Secondly, the psychiatric morbidity could be due to the psychological effect of the outbreak. Many patients reported being shocked and intensely fearful of the disease when it first broke out in Singapore. This is borne out by the strong correlation between the psychiatric scores and the HRQoL SF-36 scores (Table 7). Further, the HRQoL SF-36 profile of the SARS patients also shares the typical physical role limitation like that of depressed patients, with a disproportionate impairment in the physical function (Fig. 3) [18], [19]. In the report by Malik et al. [20] on the quality of life of PTSD sufferers (Fig. 3), however, there was neither physical impairment nor physical role limitation. Hence, this does not fully account for the small although significant impairment in physical function, if it were indeed purely psychological.

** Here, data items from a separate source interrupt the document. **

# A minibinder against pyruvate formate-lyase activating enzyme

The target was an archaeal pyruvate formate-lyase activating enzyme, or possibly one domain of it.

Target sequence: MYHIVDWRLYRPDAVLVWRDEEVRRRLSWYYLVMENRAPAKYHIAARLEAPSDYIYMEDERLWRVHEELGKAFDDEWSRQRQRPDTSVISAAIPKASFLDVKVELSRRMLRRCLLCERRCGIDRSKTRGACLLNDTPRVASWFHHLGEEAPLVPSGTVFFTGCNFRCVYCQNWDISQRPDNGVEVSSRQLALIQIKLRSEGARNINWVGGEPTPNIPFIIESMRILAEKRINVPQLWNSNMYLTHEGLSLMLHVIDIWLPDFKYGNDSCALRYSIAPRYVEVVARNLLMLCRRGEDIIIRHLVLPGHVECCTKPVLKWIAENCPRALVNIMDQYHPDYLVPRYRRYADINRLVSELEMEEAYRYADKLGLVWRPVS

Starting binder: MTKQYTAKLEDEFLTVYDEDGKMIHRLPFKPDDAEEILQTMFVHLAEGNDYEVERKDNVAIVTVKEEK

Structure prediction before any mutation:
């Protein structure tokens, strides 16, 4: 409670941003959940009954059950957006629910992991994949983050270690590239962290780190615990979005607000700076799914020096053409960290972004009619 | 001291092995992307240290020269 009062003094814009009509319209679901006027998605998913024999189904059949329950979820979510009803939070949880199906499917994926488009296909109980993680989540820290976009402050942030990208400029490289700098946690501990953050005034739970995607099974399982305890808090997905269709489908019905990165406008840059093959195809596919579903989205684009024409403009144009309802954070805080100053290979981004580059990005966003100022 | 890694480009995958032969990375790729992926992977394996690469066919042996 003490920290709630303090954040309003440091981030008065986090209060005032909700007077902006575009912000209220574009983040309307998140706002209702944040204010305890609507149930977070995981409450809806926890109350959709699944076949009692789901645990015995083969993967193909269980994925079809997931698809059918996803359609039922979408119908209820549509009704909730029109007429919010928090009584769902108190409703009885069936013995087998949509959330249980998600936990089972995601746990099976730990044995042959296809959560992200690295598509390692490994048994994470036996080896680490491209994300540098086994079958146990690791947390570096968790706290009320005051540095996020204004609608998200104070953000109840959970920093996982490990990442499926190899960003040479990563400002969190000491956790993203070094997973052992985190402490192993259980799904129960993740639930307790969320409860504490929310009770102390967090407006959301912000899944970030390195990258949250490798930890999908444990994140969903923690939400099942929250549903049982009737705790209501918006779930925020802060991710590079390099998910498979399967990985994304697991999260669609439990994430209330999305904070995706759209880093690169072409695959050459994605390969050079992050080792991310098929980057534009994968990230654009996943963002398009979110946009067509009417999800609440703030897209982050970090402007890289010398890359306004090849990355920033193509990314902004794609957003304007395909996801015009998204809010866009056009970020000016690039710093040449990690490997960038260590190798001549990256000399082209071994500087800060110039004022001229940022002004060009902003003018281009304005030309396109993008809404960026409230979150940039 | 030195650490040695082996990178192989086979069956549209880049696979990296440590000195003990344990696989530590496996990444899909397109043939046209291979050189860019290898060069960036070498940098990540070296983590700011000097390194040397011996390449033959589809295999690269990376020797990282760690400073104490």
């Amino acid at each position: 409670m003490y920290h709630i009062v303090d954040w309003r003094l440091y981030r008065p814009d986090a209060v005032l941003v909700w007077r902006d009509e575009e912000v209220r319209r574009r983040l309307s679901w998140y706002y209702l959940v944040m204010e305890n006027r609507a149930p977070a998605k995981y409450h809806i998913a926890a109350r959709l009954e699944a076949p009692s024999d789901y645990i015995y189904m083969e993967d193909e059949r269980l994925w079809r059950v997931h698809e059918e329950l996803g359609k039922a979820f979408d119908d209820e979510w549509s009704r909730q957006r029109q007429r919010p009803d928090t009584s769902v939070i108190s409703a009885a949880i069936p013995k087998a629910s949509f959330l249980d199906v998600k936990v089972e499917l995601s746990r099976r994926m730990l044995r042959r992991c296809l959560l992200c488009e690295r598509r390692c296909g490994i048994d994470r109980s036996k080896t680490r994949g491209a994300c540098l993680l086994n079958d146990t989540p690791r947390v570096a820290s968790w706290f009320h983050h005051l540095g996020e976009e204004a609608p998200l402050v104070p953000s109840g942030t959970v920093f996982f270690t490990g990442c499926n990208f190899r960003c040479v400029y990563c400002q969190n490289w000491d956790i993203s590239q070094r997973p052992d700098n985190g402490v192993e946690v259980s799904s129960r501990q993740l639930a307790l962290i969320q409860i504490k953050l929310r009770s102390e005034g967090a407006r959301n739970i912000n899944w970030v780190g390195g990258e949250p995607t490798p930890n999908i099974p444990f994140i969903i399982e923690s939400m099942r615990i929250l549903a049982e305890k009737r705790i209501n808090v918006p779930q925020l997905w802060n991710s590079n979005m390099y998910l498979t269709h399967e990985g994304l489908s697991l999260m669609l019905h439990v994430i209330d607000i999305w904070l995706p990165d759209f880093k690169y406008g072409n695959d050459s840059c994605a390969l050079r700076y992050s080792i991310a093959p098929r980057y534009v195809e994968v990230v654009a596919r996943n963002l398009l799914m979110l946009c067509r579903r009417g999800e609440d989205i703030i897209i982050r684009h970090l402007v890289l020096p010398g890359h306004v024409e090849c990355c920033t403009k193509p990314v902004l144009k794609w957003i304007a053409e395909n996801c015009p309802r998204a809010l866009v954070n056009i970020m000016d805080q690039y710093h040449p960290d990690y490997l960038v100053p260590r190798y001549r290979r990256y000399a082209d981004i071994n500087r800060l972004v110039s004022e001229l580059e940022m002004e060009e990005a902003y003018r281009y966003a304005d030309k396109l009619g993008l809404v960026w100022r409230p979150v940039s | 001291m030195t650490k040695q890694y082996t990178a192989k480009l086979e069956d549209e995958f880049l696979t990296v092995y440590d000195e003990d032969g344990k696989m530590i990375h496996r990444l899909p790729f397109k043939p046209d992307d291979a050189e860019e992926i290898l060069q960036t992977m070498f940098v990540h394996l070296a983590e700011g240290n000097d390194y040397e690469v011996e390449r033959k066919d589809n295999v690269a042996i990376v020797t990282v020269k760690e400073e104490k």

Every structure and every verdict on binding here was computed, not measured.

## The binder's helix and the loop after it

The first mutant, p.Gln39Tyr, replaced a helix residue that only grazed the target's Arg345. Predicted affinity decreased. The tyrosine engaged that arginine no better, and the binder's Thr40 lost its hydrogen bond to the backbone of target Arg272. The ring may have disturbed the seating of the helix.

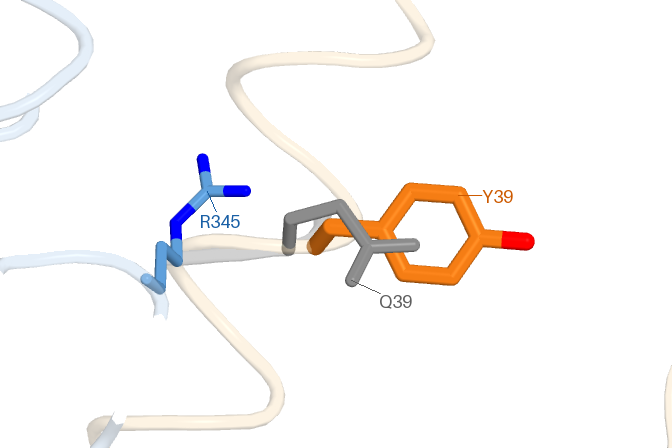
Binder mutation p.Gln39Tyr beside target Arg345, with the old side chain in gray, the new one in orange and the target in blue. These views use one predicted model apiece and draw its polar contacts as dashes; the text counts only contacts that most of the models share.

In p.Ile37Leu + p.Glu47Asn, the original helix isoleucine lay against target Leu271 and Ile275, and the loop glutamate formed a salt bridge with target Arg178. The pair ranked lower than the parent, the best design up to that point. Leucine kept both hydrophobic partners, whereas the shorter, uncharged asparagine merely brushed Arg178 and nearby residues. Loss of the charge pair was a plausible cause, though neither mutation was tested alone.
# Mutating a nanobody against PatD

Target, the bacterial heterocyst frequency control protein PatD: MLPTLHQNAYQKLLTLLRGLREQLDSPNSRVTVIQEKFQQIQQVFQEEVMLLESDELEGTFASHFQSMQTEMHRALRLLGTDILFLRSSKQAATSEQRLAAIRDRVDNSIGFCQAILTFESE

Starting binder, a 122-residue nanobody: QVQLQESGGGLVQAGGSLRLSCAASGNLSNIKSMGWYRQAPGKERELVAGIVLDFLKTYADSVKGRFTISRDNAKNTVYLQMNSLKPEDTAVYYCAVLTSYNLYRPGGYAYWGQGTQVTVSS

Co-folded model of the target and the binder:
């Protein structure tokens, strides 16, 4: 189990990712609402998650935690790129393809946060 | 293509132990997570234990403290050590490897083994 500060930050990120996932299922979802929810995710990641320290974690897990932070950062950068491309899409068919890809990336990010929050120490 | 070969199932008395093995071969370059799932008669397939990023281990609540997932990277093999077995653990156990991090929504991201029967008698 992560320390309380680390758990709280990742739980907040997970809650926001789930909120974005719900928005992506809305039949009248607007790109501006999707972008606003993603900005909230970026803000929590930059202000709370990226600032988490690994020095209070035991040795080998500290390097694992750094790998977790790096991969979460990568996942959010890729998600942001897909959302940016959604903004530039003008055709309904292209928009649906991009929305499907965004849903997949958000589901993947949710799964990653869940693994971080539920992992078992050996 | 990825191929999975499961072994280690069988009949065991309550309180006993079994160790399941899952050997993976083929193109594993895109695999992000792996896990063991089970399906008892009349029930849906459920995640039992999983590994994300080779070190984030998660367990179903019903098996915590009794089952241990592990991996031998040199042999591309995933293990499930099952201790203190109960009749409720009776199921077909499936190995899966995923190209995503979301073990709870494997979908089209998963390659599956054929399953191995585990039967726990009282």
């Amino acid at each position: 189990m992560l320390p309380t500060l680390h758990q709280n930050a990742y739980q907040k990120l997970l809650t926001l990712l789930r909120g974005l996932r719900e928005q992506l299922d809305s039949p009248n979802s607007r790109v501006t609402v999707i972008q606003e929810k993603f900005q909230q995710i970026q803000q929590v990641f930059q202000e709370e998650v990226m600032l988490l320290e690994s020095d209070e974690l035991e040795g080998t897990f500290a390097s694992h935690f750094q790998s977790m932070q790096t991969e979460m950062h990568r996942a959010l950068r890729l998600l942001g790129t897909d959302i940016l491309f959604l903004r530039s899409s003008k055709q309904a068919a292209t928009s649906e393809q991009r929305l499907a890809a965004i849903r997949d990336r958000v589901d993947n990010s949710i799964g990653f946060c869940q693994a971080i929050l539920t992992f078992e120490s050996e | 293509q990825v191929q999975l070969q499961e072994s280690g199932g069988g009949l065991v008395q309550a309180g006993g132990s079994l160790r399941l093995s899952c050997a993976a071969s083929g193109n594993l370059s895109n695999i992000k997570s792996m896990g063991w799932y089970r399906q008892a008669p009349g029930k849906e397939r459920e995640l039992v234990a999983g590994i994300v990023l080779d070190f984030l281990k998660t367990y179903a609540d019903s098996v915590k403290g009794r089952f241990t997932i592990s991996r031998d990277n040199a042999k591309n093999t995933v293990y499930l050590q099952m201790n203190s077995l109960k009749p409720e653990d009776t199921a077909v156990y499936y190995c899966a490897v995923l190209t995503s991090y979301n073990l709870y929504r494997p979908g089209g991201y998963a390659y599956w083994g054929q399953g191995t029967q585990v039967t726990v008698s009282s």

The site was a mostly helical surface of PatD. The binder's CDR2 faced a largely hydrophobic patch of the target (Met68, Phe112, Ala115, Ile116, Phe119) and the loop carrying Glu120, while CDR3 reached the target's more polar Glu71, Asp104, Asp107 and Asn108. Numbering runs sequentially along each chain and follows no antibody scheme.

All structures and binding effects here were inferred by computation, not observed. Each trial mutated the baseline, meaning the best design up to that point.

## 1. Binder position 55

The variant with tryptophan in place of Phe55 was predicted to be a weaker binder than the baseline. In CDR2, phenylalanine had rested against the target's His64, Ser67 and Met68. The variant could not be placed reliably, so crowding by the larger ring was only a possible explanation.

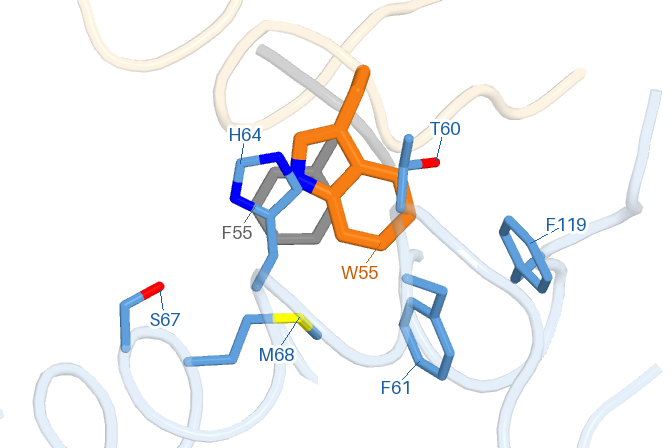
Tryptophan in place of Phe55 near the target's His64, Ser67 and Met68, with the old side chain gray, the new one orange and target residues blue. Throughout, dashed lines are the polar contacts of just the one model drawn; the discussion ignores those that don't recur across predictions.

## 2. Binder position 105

Whatever the mechanism might be, the comparison between the 6th and 12th week scores shows that the psychological morbidity improved with the passage of time. However, only time will tell if these will eventually resolve completely.

Clinical implications

  • (1)

    Psychological care appears important during an outbreak such as SARS.

  • (2)

    Recovery in quality of life trails behind the recovery from an acute episode of disease.

  • (3)

    Careful follow-up after discharge from an acute episode should be part of the management plan.

Limitations of this study

  • (1)

    There was no information collected on past history of psychiatric morbidity. However, going by the low national rates of minor and major psychiatric morbidities, as well as previously well-functioning status, it was unlikely that this impacted on the study outcome.

  • (2)

    The response rate was less than half of the total number of victims. As explained earlier, only English questionnaires were sent and hence that could have effectively excluded the Chinese-speaking victims. As it was a postal survey, it was not possible to list English nonliteracy as an exclusion criterion. So the results could only rightly be representative of English-literate victims.

  • (3).

    This is a cross-sectional study. While it was interesting to test out the association between parameters, no further conclusion could be drawn about the relationship between them. It would probably shed more light with a further assessment and exploration.

Future directions

Based on this report, a few areas of future research are of relevance.

Firstly, correlation studies on physical parameters (e.g., antibodies titer, hormonal profile, etc.) and psychological status may give a clue on the likely explanation for the psychiatric morbidity in this population. Secondly, studying the immunological status of post-SARS survivors and their psychological status may uncover links between the two functions of the body. Third but not least, study into ways of coping may yield dividend in knowledge of what is helpful and what is not in an outbreak situation.

Footnotes

This study was supported by a grant from the A*STAR Biomedical Research Council.